Article 194 : A l'occasion du jugement des délits ou des contraventions, les juridictions saisies peuvent, le ministère public et les parties entendus, prononcer l'annulation des actes atteints de nullité et décider si l'annulation doit s'étendre à tout ou partie de la procédure ultérieure.
 
Lorsque la juridiction annule certains actes seulement, elle doit les écarter expressément des débats.
 
Au cas où la nullité de l'acte entraîne la nullité de toute la procédure ultérieure, elle ordonne un supplément d'information si la nullité est réparable ou, s'il y échet, elle renvoie le ministère public à se pourvoir. Elle statue en outre, s'il y a lieu, sur le maintien en détention de l'inculpé.
 
Les parties peuvent renoncer à se prévaloir des nullités édictées dans leur seul intérêt. Cette renonciation doit être expresse.
 
 
Section XI : Des ordonnances de règlement (Articles 195 à 203)
 
Article 195 : Aussitôt qu'il estime l'information terminée, le juge d'instruction communique le dossier, coté par le greffier, au procureur du Roi qui doit lui adresser ses réquisitions dans les huit jours au plus tard.
 
Article 196 : Si le juge d'instruction estime que les faits ne constituent ni crime, ni délit, ni contravention, ou qu'il n'existe pas de charges suffisantes contre l'inculpé, ou si l'auteur est resté inconnu, il rend une ordonnance de non-lieu.
 
Les inculpés préventivement détenus sont mis en liberté.
 
Le juge d'instruction statue en même temps sur la restitution des objets saisis.
 
Il liquide les dépens et condamne aux frais la partie civile s'il en existe une en cause.

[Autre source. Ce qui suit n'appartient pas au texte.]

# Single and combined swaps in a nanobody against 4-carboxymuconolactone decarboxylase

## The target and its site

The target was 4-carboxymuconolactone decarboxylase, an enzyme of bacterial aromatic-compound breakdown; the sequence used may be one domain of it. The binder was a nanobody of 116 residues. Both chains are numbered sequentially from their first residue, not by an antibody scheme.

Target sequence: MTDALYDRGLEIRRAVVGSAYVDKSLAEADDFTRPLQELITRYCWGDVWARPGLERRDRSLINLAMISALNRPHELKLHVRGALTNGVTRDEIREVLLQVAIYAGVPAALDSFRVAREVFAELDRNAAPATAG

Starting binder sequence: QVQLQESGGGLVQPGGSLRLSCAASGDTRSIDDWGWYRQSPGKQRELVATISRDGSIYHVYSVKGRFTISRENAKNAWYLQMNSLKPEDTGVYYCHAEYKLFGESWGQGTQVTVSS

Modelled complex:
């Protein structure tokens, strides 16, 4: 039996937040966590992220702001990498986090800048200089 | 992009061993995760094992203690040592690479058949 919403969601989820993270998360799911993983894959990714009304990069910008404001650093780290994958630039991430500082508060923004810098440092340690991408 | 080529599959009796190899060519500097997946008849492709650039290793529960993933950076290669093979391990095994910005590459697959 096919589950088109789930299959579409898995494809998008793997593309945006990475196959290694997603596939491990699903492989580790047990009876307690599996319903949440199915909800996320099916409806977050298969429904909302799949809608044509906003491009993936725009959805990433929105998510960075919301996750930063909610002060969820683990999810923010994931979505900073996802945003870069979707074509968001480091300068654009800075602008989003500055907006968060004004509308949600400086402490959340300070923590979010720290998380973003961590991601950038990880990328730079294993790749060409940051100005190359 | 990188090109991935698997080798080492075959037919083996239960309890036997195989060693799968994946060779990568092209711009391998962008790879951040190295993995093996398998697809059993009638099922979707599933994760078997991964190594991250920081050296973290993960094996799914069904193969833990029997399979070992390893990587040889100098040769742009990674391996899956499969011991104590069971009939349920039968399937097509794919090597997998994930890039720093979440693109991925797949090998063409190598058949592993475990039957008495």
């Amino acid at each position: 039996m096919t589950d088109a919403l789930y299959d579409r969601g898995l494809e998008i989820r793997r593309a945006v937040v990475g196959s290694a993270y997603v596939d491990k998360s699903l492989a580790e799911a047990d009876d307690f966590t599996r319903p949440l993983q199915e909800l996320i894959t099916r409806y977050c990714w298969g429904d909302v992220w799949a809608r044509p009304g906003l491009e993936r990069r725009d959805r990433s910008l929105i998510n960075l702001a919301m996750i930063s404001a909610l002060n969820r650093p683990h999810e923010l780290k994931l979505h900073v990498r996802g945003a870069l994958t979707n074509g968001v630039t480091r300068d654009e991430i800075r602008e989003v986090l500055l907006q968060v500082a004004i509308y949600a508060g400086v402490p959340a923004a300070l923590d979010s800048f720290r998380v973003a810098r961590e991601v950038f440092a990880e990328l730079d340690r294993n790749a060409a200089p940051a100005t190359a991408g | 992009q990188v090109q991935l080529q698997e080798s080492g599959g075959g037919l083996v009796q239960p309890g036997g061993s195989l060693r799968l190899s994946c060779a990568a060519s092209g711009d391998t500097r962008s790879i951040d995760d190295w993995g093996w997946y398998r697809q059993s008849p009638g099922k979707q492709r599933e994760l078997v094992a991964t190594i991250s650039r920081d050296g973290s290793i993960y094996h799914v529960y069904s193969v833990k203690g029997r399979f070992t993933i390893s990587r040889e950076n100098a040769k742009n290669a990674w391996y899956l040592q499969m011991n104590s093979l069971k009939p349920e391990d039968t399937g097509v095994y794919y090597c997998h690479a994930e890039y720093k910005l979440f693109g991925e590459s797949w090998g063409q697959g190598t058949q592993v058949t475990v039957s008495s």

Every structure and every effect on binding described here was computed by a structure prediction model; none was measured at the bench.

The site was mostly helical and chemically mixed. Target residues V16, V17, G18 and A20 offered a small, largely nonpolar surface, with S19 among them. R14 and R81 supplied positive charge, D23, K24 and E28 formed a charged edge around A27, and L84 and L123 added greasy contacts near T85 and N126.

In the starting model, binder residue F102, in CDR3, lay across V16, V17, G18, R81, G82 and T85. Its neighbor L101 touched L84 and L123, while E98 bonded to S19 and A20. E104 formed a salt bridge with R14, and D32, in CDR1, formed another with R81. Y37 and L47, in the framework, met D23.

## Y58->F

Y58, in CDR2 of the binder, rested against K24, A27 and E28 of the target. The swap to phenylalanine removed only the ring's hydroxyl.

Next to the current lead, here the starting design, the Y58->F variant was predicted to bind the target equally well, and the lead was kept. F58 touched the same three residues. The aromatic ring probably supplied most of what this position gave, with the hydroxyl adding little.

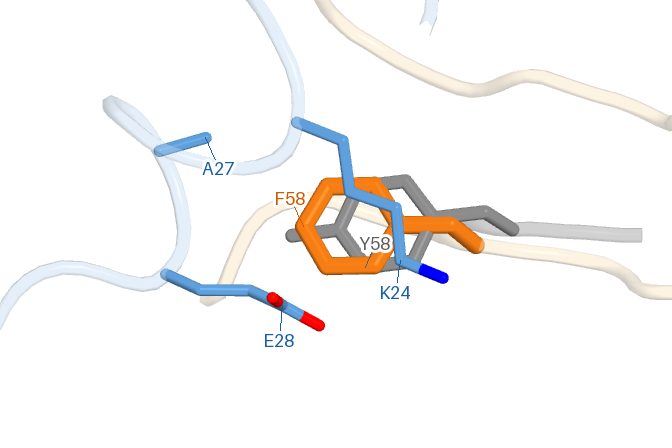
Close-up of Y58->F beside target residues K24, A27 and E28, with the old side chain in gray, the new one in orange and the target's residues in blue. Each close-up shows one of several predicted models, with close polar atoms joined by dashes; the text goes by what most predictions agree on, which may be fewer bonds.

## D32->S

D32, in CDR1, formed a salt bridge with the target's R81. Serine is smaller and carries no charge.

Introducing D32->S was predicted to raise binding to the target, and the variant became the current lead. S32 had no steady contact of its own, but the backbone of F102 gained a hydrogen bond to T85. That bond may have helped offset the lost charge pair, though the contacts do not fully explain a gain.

Toutefois la partie civile de bonne foi peut être déchargée de la totalité ou d'une partie des frais par décision spéciale et motivée.
 
Article 197 : Si le juge estime que les faits constituent une contravention, il prononce le renvoi de l'affaire devant le tribunal de simple police et ordonne la mise en liberté du prévenu si celui-ci est détenu.
 
Article 198 : Si le juge estime que les faits constituent un délit de police ou un délit correctionnel, tels que définis aux articles 252 et 253 du présent Code, il prononce le renvoi de l'affaire devant la juridiction compétente.
 
Si l'emprisonnement est encouru sous réserve des dispositions de l'article 153 , le prévenu arrêté demeure en état de détention.
 
Article 199 : Dans le cas de renvoi, soit devant le tribunal de simple police, soit devant la juridiction compétente en matière de délits, le juge d'instruction transmet le dossier avec son ordonnance au procureur du Roi.
 
Celui-ci est tenu de l'envoyer sans retard au greffe de la juridiction qui doit statuer.
 
Le procureur du Roi ou son représentant devant la juridiction saisie doit faire citer le prévenu pour l'une des plus prochaines audiences en observant les délais de citation prévus à l'article 369 du présent Code.
 
Article 200 : Si le juge d'instruction estime que les faits constituent une infraction qualifiée crime par la loi, il ordonne que le dossier de la procédure et un état des pièces servant à conviction soient transmis sans délai par le procureur du Roi au chef du parquet général près la cour d'appel pour être procédé ainsi qu'il est dit au chapitre de la chambre d'accusation.
 
Le mandat d'arrêt ou de dépôt décerné contre l'inculpé conserve sa force exécutoire jusqu'à ce qu'il ait été statué par la chambre d'accusation.
 
Les pièces à conviction restent au greffe du tribunal s'il n'en est autrement ordonné.
 
Article 201 : Des ordonnances comportant non-lieu partiel peuvent intervenir en cours d'information.
 
Article 202 : II est donné avis, dans les vingt-quatre heures, par lettre recommandée, aux conseils de l'inculpé et de la partie civile de toutes ordonnances juridictionnelles.
 
Dans les mêmes formes et délais, les ordonnances de règlements sont portées à la connaissance de l'inculpé et les ordonnances de renvoi ou de transmission des pièces au parquet général, à celle de la partie civile. Si l'inculpé est détenu, la communication lui en est faite par l'intermédiaire du surveillant, chef de la maison d'arrêt.
 
 Les ordonnances prévues par les articles 95 , 154 , 156 et dont l'inculpé ou la partie civile peut, aux termes des articles 206 et 207 , interjeter appel, leur sont notifiées à la requête du procureur du Roi, dans les vingt-quatre heures.
 
Avis de toute ordonnance non conforme à ses réquisitions est donné au procureur du Roi par le greffier le jour même où elle est rendue.
 
Article 203 : Les ordonnances rendues par le juge d'instruction en vertu des dispositions de la présente section sont inscrites à la suite du réquisitoire du procureur du Roi. Elles contiennent les nom, prénoms, filiation, date et lieu de naissance, tribu d'origine, domicile et profession de l'inculpé.
 
Elles indiquent la qualification légale du fait imputé à celui-ci et de façon précise les motifs pour lesquels il existe ou non contre lui des charges suffisantes.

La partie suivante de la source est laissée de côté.